Hier soir au Brady était projeté le court métrage de Sonia Cruchon, À quoi rêvent les têtes de veau, une fiction freudienne de 16 minutes où elle règle le sort du loup en deux coups de fourchette à peau, et même de seconde peau... Car sa tête de veau, Sonia l'a mitonnée aux petits oignons. Attrapant le taureau par les cornes, elle a soigné son premier film comme le meilleur praticien, comprenant que nous nous faisons tous et toutes du cinéma. On se raconte des histoires, comme jadis nos parents pour que nous nous endormions. Le film, bouleversant de poésie brute, dresse un pont entre les interrogations de l'enfance et les énigmes de l'âge adulte. Entre les deux, on esquisse des réponses, qui, si elles rassurent, se révèleront forcément fausses.

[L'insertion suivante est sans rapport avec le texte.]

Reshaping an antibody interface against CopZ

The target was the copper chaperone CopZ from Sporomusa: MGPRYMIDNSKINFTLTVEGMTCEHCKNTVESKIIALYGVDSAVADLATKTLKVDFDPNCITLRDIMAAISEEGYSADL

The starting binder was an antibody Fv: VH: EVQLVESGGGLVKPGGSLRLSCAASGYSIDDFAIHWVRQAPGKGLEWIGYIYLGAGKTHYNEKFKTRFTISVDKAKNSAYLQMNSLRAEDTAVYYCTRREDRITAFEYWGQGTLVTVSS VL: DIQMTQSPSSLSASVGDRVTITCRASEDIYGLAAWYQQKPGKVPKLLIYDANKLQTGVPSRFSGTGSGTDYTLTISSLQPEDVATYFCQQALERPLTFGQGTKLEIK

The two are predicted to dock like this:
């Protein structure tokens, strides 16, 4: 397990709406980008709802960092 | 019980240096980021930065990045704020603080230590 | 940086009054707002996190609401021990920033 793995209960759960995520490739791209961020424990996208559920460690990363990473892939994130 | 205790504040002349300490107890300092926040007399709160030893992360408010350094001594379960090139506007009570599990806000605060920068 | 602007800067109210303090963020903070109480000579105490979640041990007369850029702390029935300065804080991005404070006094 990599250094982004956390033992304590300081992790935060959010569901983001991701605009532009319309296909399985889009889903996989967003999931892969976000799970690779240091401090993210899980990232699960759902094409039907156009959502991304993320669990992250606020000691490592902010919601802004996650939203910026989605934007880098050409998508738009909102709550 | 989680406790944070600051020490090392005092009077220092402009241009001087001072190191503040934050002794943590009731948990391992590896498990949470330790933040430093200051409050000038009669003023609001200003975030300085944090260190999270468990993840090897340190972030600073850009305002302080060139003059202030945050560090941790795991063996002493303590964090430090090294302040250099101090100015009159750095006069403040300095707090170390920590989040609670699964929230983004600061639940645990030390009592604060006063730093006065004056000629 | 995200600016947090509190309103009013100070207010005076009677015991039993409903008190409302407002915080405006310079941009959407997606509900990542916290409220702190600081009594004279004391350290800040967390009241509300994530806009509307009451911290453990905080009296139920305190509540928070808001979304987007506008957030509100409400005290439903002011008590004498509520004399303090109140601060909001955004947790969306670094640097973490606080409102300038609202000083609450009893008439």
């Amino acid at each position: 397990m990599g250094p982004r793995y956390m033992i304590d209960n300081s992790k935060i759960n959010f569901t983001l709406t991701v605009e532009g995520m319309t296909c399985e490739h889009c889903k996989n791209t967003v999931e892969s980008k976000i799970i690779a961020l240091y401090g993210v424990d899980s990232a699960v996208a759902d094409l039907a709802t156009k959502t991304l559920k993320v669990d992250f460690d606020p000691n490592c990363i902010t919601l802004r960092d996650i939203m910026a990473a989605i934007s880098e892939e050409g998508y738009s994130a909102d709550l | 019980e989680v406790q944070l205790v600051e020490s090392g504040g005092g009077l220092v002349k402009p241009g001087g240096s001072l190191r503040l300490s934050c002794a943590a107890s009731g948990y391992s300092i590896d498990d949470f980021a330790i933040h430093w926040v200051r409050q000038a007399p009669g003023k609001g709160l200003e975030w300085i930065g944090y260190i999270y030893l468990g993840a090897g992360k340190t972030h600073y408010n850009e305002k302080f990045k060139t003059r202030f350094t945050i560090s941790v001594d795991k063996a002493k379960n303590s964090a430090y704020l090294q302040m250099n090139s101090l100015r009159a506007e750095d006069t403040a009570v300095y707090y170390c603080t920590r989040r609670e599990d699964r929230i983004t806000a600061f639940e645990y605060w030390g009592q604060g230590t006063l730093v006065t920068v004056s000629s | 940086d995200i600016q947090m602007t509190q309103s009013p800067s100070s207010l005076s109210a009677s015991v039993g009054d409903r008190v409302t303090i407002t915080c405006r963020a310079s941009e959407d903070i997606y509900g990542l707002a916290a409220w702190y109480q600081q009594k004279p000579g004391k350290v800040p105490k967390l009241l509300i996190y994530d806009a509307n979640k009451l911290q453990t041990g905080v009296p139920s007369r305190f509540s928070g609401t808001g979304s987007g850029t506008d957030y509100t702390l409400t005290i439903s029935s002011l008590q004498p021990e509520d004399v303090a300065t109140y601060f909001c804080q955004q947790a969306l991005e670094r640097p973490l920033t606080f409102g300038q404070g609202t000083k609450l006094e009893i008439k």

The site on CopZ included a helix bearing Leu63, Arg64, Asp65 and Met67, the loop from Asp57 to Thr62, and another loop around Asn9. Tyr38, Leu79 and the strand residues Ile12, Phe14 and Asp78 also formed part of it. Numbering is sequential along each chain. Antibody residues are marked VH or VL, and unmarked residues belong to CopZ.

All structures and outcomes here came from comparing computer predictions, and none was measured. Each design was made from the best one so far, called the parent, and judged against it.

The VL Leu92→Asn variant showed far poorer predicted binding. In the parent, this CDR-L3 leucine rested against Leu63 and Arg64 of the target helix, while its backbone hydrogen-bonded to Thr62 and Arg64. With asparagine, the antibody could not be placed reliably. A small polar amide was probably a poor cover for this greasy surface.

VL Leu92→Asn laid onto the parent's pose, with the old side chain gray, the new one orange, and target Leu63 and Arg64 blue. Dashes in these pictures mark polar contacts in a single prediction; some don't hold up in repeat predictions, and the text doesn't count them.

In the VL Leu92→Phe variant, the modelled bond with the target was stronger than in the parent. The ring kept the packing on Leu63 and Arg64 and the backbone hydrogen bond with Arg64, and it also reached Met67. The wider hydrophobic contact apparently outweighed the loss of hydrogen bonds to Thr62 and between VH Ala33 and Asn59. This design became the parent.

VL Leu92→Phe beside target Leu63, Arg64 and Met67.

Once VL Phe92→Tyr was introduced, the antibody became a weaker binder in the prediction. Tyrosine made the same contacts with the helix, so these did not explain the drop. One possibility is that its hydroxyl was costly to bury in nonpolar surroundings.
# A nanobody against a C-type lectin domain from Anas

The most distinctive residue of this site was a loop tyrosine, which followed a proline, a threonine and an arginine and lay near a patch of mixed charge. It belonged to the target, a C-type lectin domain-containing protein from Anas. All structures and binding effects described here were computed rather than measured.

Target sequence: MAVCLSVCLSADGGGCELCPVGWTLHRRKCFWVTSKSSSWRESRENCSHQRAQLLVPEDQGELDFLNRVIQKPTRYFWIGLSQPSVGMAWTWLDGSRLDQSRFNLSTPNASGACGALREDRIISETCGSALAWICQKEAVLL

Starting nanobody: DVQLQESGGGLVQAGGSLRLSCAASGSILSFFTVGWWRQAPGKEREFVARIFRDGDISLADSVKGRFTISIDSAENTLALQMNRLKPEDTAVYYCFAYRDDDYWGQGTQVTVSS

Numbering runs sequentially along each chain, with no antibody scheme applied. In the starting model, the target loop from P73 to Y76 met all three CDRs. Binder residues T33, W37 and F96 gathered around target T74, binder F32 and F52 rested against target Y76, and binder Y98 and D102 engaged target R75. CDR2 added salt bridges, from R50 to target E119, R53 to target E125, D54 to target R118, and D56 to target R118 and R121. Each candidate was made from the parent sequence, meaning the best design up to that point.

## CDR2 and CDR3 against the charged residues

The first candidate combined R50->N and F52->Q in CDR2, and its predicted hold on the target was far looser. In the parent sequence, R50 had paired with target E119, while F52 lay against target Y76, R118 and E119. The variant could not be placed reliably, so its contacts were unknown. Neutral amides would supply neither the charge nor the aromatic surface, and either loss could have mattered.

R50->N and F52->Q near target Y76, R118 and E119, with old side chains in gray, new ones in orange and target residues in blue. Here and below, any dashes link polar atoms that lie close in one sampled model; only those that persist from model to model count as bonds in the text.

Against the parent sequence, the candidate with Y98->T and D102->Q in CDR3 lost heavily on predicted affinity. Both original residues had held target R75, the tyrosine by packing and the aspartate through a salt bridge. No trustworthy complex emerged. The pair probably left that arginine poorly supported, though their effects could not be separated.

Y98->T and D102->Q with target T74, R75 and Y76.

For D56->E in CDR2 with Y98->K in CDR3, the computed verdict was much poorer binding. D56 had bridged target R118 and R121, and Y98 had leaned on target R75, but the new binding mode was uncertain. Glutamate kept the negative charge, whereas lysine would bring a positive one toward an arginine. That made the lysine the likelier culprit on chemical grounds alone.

Alors si vous désirez tout savoir sur le sexe des anges, pourquoi Dreyer aimait les moulins à vent, combien de visages peut prendre une vie sage, si la mémoire nous joue des tours, vous ferez chou blanc. Le film est une œuvre ouverte que chacun assaisonnera à sa sauce. Rite de passage ou jeu de cache-cache avec les sens, le cinéma est la réunion d'images et de sons qui se complètent, le montage jouant à saute-mouton avec le temps et la lumière se gardant bien de mépriser les zones d'ombre. À quoi rêvent les têtes de veau est un film personnel nous permettant d'y trouver nos propres références, et de rêver, longtemps après que la salle fût rallumée.